We further document that ESG funds’ portfolio firms spend more money on lobbying politicians and obtain more frequent and higher-value government subsidies, suggesting that ESG funds’ portfolio firms rely on higher levels of taxpayer-funded regulatory support relative to non-ESG funds. Our results suggest that ESG funds choose firms that are more likely to shift their costs of investment onto taxpayers.
A potential explanation for our findings thus far is that ESG funds may primarily focus on the “G” in ESG (i.e., corporate governance). We find mixed results in this regard. Relative to non-ESG funds, ESG funds’ portfolio firms have lower excess CEO compensation but also lower levels of board independence. The governance characteristics described are typical of high-technology firms, which often have powerful founder-CEOs and boards of directors with limited oversight and influence over top executives. This characterization is consistent with our finding that ESG-oriented funds contain 27% more technology stocks than non-ESG funds issued by the same financial institutions in the same year.
Why might fund managers want to offer ESG products, if these products don’t seem to actually deliver stakeholder-friendly investments? Recent media coverage (for example, here) suggests a cynical motive: ESG funds may simply represent a way for asset managers to command higher management fees in what has increasingly become a low-fee industry. We find evidence supportive of this hypothesis: relative to other funds run by the same financial institutions in the same years, that ESG funds (i) obtain lower stock returns but (ii) charge higher management fees. Moreover, while it is plausible that ESG funds invest in companies with the goal of improving how these companies treat their stakeholders, we test and find no empirical support for this conjecture. Our results raise questions about what exactly the purchasers of shares in self-labelled ESG or “socially responsible” mutual funds are getting in exchange for this higher management fee.

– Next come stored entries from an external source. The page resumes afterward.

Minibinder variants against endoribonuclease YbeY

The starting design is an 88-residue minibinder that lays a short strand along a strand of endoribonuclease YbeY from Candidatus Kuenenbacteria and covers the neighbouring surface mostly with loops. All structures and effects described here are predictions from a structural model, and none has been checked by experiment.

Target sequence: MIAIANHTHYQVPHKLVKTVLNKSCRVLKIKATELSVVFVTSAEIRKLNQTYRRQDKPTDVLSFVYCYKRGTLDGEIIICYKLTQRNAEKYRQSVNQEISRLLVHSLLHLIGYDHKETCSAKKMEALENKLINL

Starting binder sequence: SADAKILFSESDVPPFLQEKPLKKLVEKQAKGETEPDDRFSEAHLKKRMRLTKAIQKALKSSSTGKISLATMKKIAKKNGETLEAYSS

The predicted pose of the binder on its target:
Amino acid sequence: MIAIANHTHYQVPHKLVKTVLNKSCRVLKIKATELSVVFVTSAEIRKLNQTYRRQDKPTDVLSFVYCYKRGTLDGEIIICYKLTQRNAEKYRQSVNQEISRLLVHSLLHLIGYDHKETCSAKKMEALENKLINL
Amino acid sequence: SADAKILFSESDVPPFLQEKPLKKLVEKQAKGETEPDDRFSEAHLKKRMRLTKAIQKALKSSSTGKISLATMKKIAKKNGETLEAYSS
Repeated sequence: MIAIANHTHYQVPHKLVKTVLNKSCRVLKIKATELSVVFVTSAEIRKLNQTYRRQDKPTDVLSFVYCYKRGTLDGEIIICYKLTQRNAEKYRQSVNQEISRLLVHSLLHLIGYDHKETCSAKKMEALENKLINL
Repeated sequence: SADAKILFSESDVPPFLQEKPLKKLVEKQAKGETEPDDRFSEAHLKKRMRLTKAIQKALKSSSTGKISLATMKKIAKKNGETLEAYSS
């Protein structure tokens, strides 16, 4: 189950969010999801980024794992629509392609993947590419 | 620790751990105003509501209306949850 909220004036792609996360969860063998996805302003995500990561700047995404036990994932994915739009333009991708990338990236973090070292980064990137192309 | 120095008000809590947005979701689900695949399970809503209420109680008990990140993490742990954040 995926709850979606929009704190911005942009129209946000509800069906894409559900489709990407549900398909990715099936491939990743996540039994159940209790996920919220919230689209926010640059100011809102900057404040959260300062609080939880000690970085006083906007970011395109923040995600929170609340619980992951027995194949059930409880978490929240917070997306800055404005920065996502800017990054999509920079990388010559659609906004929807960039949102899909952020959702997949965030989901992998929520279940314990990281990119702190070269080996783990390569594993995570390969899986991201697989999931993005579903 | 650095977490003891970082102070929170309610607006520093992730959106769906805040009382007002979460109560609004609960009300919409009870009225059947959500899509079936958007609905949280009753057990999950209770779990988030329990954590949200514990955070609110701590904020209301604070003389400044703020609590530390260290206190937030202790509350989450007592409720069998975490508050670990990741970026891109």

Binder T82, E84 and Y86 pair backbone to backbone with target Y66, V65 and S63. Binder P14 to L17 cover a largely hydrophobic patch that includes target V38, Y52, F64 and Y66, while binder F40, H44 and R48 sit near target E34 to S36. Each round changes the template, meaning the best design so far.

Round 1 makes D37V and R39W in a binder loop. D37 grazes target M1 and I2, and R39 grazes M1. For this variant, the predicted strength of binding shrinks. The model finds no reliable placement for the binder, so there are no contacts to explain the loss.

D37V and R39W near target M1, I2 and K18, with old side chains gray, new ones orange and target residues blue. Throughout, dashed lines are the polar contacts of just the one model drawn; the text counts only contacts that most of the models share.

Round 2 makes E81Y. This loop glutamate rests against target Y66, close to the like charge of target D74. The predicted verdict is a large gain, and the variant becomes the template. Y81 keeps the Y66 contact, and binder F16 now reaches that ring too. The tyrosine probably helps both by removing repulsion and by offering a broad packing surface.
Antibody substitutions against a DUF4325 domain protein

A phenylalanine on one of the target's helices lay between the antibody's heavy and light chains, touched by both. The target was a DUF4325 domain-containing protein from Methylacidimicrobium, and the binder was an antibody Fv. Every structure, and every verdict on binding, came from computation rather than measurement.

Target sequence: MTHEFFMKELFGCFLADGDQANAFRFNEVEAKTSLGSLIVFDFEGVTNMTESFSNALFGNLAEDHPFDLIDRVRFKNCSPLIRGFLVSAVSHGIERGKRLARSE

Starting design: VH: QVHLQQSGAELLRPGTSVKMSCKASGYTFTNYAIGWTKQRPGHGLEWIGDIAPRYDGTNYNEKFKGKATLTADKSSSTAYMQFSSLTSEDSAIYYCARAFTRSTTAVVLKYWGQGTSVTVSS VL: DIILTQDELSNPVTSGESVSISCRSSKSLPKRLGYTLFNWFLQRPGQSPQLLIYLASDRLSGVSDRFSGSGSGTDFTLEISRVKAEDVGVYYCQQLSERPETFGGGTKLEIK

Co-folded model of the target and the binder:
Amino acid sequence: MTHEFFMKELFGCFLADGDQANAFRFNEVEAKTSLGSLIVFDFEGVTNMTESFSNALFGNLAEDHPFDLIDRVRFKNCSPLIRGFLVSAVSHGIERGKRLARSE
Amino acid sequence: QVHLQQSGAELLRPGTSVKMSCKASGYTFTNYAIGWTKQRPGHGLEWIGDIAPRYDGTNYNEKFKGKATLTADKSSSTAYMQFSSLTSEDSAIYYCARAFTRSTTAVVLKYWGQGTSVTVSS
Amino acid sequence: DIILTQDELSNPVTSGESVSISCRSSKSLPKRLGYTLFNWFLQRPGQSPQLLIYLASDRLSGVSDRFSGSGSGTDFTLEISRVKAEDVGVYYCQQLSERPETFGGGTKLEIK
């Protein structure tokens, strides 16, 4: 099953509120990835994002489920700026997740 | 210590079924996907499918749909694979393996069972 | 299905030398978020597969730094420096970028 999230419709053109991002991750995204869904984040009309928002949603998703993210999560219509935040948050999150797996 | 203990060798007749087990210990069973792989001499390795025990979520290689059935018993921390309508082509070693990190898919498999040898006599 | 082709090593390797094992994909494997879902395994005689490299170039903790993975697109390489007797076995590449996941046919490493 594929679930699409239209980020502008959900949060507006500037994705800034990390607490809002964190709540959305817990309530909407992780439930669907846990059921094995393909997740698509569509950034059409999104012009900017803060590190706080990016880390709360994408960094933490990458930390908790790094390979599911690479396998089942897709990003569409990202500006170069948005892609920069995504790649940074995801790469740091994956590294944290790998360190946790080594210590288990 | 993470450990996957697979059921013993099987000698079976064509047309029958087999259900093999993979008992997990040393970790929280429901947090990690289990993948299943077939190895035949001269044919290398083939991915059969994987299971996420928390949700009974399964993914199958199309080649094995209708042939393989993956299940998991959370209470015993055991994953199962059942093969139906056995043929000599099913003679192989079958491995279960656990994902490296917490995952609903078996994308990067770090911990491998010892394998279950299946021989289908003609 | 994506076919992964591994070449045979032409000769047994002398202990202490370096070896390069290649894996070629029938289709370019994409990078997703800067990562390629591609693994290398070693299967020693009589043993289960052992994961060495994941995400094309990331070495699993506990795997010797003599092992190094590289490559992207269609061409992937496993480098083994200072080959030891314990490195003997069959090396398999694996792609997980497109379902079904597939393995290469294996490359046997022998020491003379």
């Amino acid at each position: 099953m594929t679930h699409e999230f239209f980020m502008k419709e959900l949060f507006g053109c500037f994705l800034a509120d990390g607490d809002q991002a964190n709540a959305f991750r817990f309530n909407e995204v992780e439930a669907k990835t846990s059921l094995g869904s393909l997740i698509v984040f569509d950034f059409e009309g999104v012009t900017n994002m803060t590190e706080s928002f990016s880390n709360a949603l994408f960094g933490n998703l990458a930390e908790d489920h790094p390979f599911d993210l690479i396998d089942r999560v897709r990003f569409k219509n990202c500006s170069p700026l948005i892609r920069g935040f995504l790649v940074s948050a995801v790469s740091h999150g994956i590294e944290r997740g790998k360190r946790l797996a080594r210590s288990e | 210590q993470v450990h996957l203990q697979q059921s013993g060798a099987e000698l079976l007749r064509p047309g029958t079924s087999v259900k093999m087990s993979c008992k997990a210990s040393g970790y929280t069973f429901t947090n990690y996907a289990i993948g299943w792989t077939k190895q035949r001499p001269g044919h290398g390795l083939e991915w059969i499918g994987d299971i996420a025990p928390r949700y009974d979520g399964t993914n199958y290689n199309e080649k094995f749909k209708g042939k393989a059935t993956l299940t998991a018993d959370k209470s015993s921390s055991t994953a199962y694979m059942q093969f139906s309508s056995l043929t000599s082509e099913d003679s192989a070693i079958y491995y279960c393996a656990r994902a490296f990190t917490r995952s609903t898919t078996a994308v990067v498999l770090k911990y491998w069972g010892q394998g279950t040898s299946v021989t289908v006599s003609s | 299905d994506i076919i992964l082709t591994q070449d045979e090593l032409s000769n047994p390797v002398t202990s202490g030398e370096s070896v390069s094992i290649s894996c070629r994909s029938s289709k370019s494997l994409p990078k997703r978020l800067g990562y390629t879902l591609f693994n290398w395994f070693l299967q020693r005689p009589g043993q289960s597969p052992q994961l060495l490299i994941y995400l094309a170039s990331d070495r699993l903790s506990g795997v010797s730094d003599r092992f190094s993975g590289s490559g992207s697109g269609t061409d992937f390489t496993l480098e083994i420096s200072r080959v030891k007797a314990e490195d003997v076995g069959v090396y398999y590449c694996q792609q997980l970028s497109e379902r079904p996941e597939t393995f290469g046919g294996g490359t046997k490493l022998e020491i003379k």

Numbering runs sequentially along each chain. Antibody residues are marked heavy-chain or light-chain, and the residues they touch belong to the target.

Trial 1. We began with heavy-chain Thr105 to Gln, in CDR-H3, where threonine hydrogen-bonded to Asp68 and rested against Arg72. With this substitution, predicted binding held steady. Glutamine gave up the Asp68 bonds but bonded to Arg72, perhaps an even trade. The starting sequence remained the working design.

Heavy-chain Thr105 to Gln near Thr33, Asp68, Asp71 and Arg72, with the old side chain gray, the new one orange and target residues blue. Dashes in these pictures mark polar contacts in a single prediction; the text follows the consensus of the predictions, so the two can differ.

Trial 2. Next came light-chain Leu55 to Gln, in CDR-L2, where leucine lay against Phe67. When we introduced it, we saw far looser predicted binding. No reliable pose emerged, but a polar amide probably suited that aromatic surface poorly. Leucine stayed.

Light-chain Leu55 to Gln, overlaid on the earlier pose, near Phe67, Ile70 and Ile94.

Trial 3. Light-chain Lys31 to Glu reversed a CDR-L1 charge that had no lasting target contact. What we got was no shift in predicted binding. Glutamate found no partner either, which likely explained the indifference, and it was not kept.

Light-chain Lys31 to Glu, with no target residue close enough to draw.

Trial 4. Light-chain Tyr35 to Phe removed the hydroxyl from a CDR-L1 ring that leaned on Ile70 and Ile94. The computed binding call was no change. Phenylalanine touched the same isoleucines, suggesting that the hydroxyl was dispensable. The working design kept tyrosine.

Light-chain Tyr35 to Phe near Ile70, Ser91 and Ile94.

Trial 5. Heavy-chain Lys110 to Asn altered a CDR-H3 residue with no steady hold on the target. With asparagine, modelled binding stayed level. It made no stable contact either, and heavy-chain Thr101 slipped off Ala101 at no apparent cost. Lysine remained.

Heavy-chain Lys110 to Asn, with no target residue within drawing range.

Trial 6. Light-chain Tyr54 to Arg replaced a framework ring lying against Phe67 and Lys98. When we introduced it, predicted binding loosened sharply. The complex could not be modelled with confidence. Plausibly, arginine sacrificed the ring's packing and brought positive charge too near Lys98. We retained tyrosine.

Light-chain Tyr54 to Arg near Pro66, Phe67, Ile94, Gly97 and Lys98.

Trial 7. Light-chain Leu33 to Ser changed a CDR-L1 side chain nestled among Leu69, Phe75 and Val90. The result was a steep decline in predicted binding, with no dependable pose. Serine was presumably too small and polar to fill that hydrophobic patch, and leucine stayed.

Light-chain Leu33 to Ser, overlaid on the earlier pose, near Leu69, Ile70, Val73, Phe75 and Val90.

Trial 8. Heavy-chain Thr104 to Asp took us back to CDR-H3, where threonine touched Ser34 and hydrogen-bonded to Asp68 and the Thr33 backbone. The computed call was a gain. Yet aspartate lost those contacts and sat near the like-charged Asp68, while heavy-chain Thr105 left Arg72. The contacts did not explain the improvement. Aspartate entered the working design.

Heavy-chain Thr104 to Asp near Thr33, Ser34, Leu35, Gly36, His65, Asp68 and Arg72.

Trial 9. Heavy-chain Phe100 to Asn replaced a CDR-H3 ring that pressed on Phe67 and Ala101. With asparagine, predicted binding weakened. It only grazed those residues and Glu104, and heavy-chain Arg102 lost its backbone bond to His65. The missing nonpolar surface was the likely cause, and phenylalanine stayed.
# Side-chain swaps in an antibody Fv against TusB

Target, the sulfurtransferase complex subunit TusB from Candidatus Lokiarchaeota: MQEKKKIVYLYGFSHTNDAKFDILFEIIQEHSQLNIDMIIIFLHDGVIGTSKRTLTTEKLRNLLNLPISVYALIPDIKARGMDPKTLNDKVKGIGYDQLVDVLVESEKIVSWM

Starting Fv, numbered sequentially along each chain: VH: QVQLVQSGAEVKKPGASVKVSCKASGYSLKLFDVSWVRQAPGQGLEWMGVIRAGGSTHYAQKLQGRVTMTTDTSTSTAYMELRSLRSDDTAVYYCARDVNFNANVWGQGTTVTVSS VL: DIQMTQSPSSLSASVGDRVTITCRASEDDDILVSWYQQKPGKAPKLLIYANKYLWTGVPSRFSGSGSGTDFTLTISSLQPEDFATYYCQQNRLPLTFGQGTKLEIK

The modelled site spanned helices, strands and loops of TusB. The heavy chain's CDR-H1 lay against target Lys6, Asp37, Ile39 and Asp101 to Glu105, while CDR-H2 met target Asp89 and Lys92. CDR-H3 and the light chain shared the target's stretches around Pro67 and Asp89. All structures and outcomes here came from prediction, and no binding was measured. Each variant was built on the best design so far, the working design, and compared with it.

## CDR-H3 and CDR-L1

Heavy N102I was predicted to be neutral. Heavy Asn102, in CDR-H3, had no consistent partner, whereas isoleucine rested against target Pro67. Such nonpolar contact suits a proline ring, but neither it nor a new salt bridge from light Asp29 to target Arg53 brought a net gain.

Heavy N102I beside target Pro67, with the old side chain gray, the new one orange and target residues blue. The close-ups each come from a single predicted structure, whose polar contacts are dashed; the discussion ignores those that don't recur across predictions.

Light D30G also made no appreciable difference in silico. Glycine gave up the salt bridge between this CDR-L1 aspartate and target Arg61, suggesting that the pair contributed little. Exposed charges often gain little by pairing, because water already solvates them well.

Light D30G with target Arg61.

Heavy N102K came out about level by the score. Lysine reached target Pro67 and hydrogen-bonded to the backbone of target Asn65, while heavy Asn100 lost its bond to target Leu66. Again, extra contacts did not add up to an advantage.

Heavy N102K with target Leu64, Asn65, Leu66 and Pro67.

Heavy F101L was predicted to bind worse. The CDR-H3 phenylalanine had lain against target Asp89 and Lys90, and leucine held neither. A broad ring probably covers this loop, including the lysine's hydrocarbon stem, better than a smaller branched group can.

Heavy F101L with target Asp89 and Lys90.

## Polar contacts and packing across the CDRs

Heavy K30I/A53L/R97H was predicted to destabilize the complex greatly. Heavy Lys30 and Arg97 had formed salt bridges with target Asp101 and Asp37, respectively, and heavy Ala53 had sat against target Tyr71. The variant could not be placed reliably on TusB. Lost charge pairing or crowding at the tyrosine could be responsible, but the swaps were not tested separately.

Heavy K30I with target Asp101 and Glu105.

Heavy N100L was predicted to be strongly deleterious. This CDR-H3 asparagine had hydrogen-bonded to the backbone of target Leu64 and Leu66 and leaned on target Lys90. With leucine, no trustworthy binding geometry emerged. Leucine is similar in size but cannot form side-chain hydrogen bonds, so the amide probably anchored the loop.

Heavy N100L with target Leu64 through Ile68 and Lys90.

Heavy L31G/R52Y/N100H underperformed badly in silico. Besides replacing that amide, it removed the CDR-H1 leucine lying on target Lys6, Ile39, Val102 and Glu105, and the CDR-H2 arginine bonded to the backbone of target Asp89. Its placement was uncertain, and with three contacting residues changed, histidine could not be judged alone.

A key takeaway of our study is that asset managers do not necessarily “walk the talk” in following through on claims of picking stocks that engage in stakeholder-friendly behavior. In considering direct measures of stakeholder treatment, rather than commercial ESG scores, our paper is particularly timely and relevant to the SEC’s new Climate and ESG Task Force. In its April 2021 ESG Risk Alert bulletin, the SEC specifically highlighted overreliance on composite ESG scores as a sign of inadequate due diligence and of poor fund-level compliance more generally. The SEC’s bulletin emphasizes the need to understand whether ESG funds that claim to incorporate specific environmental or social factors into portfolio allocation decisions actually pick stocks that obtain superior performance with respect to these stated factors.
The complete paper is available for download here.
One Comment
There is an interesting link between ESG backed funds and the higher fees, subsidies and ultimately, investment.
With ESG framework now becoming mainstream in many governance measures, even with SME’s – it will be interesting to see if the investor becomes the consumer and the logic converts.